The myth of Jewish settlements in int'l law

Because time works in favor of legal perversions, today’s absurdity vis-à-vis the settlements could become tomorrow’s law.

Settlers enter building in Hebron 370 (photo credit: TOVAH LAZAROFF)
Settlers enter building in Hebron 370
(photo credit: TOVAH LAZAROFF)
By permitting Jewish residence in the West Bank, is Israel ignoring international law? Ruth Gavison, a law professor at Jerusalem’s Hebrew University, seems to thinks so.
Gavison criticized the report issued last year by former Israeli Supreme Court Justice Edmund Levy which affirmed the legality of building under international law.
Yet, the law was clear long before Justice Levy produced his report: the territory of the West Bank was earmarked for Jewish settlement in 1920 at the San Remo Conference that drafted the League of Nations Charter. This decision, enshrined in the British Mandate for Palestine that shortly followed, has never been superseded by an internationally binding agreement.
The 1947 UN partition plan, which sought to create Arab and Jewish states, could have been such an agreement, but it was rejected by the Arabs. Being a General Assembly resolution, the plan had no legal force of its own.
In contrast, the 1993 Oslo Accords do possess legal force but, but as these contain no prohibition on the existence and growth of these Jewish communities, Jewish rights remain unimpaired. Whether one supports or opposes Jewish residence in the West Bank, all should be able to agree on this.
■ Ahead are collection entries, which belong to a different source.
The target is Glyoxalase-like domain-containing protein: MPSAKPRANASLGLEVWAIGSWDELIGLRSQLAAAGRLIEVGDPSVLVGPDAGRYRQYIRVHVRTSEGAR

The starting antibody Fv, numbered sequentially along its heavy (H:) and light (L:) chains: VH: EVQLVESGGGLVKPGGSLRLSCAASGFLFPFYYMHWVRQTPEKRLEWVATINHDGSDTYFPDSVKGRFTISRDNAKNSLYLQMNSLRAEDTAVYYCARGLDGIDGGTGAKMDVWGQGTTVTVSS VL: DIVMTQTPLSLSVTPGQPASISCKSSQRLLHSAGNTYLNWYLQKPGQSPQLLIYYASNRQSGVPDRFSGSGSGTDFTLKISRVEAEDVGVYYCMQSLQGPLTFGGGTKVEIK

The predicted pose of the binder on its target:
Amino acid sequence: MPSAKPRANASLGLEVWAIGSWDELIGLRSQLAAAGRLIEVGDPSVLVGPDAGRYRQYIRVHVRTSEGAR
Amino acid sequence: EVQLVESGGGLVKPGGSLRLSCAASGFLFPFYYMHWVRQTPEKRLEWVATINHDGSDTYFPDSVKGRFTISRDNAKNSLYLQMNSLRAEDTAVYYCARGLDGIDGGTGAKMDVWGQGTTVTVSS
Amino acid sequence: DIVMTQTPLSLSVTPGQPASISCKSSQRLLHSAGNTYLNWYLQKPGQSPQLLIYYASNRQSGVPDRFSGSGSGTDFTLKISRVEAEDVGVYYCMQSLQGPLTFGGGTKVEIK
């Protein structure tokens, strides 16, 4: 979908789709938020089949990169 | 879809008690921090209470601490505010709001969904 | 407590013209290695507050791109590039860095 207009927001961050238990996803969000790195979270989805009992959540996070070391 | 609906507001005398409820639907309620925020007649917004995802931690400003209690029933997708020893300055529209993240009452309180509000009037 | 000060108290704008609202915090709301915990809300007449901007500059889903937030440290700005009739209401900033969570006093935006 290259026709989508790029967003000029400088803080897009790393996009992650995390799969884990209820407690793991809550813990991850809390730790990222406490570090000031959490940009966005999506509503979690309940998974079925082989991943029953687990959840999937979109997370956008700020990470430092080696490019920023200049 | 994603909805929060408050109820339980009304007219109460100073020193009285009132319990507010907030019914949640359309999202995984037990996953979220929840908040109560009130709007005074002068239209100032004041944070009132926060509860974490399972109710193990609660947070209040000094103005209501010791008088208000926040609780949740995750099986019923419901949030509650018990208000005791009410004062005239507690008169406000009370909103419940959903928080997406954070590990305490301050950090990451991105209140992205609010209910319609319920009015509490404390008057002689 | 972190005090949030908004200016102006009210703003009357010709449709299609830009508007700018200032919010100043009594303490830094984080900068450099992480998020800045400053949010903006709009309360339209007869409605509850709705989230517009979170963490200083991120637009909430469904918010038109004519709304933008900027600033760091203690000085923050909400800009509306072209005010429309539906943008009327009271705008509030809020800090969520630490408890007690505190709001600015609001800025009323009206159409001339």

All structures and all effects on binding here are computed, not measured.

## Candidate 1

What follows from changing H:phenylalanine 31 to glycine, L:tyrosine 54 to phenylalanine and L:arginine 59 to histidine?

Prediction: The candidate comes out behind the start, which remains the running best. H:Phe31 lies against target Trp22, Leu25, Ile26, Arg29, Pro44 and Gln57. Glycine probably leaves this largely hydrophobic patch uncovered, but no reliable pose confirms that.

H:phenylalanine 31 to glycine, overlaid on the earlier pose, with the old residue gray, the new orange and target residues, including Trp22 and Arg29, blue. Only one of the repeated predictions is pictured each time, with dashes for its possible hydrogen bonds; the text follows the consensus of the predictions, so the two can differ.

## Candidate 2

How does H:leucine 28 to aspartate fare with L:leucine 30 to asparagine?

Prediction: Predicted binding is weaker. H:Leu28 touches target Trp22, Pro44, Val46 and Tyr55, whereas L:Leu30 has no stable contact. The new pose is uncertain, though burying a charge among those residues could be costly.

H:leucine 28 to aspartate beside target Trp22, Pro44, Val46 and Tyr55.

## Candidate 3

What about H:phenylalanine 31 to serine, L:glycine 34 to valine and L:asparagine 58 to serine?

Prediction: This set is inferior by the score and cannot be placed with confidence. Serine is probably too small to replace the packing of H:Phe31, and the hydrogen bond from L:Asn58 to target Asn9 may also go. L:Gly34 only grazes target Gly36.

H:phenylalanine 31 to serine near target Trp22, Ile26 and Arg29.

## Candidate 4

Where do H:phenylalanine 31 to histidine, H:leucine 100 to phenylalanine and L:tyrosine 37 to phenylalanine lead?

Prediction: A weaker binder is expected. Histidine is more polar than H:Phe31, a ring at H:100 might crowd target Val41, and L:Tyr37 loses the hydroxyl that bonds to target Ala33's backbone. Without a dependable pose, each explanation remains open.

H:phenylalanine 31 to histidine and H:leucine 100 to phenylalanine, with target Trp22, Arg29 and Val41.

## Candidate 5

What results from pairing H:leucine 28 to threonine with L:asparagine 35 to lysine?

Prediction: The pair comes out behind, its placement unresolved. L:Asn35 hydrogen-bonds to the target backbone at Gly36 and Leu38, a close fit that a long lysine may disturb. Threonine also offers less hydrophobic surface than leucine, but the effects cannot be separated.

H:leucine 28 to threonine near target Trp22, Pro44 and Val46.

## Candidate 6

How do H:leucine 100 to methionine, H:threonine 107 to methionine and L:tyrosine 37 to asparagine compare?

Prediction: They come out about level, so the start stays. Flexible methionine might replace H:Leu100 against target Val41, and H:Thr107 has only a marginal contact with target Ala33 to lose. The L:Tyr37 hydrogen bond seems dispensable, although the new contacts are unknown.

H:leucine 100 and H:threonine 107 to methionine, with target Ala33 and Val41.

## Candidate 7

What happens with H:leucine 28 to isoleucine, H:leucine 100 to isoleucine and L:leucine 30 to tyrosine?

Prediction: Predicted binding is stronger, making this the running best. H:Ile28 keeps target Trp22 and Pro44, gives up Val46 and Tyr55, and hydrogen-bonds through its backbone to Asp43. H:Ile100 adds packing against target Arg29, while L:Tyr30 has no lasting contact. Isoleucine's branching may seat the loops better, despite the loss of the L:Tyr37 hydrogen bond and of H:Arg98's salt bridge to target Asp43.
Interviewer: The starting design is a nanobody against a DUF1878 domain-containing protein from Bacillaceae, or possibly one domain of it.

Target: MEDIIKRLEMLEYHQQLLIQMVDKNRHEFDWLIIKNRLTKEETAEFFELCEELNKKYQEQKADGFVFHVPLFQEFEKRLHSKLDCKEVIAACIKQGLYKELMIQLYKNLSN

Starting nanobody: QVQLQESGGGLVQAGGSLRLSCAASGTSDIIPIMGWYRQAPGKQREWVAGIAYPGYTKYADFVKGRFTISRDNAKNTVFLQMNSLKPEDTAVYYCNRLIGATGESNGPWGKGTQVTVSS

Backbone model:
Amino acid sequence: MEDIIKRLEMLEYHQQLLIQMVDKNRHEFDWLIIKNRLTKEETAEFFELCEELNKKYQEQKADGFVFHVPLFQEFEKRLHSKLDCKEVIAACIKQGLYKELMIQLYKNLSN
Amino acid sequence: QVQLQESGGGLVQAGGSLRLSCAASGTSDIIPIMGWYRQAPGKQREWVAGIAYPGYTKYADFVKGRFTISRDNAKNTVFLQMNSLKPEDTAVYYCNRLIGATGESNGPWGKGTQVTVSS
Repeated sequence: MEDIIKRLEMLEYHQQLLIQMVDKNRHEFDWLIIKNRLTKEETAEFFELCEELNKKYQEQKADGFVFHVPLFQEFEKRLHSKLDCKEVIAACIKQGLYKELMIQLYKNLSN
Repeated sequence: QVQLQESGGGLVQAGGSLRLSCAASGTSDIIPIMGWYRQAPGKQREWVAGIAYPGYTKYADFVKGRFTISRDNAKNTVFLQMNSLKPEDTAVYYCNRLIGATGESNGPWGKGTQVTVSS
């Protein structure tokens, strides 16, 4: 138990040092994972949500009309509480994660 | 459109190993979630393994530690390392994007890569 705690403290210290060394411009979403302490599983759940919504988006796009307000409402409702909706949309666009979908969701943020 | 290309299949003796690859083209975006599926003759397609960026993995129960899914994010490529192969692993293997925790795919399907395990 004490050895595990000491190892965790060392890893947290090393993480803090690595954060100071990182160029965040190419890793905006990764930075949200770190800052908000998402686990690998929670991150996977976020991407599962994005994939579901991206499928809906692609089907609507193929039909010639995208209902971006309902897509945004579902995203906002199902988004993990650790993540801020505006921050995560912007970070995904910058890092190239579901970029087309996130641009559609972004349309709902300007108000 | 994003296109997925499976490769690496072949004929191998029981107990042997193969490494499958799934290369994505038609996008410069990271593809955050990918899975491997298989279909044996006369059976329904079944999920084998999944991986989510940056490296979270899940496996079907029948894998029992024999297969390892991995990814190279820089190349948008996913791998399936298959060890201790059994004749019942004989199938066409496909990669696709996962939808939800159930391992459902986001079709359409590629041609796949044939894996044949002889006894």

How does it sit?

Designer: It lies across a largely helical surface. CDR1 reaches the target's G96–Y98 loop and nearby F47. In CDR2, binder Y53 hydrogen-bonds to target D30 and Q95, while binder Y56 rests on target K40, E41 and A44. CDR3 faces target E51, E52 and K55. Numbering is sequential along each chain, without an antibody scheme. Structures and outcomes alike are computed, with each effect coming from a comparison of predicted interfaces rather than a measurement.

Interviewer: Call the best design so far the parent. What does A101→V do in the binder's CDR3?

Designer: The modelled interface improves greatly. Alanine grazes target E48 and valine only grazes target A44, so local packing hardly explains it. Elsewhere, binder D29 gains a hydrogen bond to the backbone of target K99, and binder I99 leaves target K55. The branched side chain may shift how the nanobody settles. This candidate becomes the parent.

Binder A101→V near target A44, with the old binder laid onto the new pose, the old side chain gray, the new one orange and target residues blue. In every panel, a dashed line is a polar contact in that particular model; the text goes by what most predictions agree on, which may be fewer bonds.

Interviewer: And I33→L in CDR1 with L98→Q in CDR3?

Yet Gavison laments, “The courts have never addressed the significance and ramifications of the injunction against an occupying state transferring its population into conquered territories.”
The injunction to which she refers is Article 49 of the Fourth Geneva Convention, which prohibits “Individual or mass forcible transfers, as well as deportations of protected persons from occupied territory to the territory of the Occupying Power or to that of any other country, occupied or not.” It also ordains that “The Occupying Power shall not deport or transfer parts of its own civilian population into the territory it occupies.”
The reason Israeli courts have not addressed Article 49’s applicability is straightforward – Palestinians are not being deported or forcibly transferred from the West Bank to another territory. Jews are not being deported or transferred from Israel to the West Bank; they are moving there freely of their own will.
Moreover, the Fourth Geneva Convention deals only with territories belonging to a sovereign power. In contrast, the West Bank, illegally seized by Jordan in 1948and captured by Israel following Jordanian attack in 1967, remains unallocated territory under international law. Only Israeli annexation or an Arab-Israeli agreement on its status could alter this – something that has not occurred. Accordingly, Article 49 has no bearing on the situation.
Why has Gavison ignored the decisive legal and commonsensical objections to criminalizing Jewish residence in the West Bank? Because she is a proponent of a perversion of international legal norms which holds that voluntary Jewish settlement in the West Bank amounts to illegal “transfer.”
On what basis? Gavison refers to a recent report on behalf of the UN Human Rights Council – a body Gavison herself admits is “biased, anti-Israel” – which condemned Jewish settlements as “illegal.” In her opinion, however, its view is valid, because it represents “the maturation of a prolonged process” which goes back to the 1998 Rome Treaty that established the International Criminal Court (ICC). The ICC, Gavison claims, “had the Israeli-Palestinian conflict in mind when choosing the wording of this definition” outlawing transfer of populations as a war crime.
Naturally, this makes no sense. First, there has been no binding legal decision affirming this novel interpretation of the law. Second, arbitrary redefinition of a peremptory legal norm – such as a war crime – is a dangerously undemocratic procedure that clashes with the traditionally consensual nature of international law considered necessary to state sovereignty.
There was a time when a war crime was understood to mean such things as murdering enemy civilians or putting them to forced labor in camps. Now, according to Gavison’s Kafkaesque process of legal alchemy, it can mean residence in the West Bank – if one is an Israeli Jew.
Yet, as absurd as the idea is, Gavison points to something nonetheless real that highlights a general problem for free societies, not merely Israel: time does tend to work in favor of processes of legal perversion, when new, sometimes scarcely-known, treaties or “norms” are increasingly given standing by transnational forums and courts with little interest or sympathy for the values and interests of free societies.
The day arrives thus when a new legal fact has been created, no matter how absurd or noxious. In respect of Article 49, that day hasn’t arrived, but Palestinian agitprop is working on it.
Therefore, it is not enough for Israel to restate the law. It must explore avenues old and new – commissioning authoritative legal opinions, working to obtain a US Congressional resolution on the subject, seeking repudiation by democratic governments of the mangling of Article 49, detailed refutation of each and every contrary assertion by governments and international organizations, to name several – to prevent today’s absurdity becoming tomorrow’s settled law.
Dr. Daniel Mandel is author of H. V. Evatt and the Establishment of Israel(Routledge, 2004) and  Director of the Zionist Organization of America’s Center for Middle East Policy.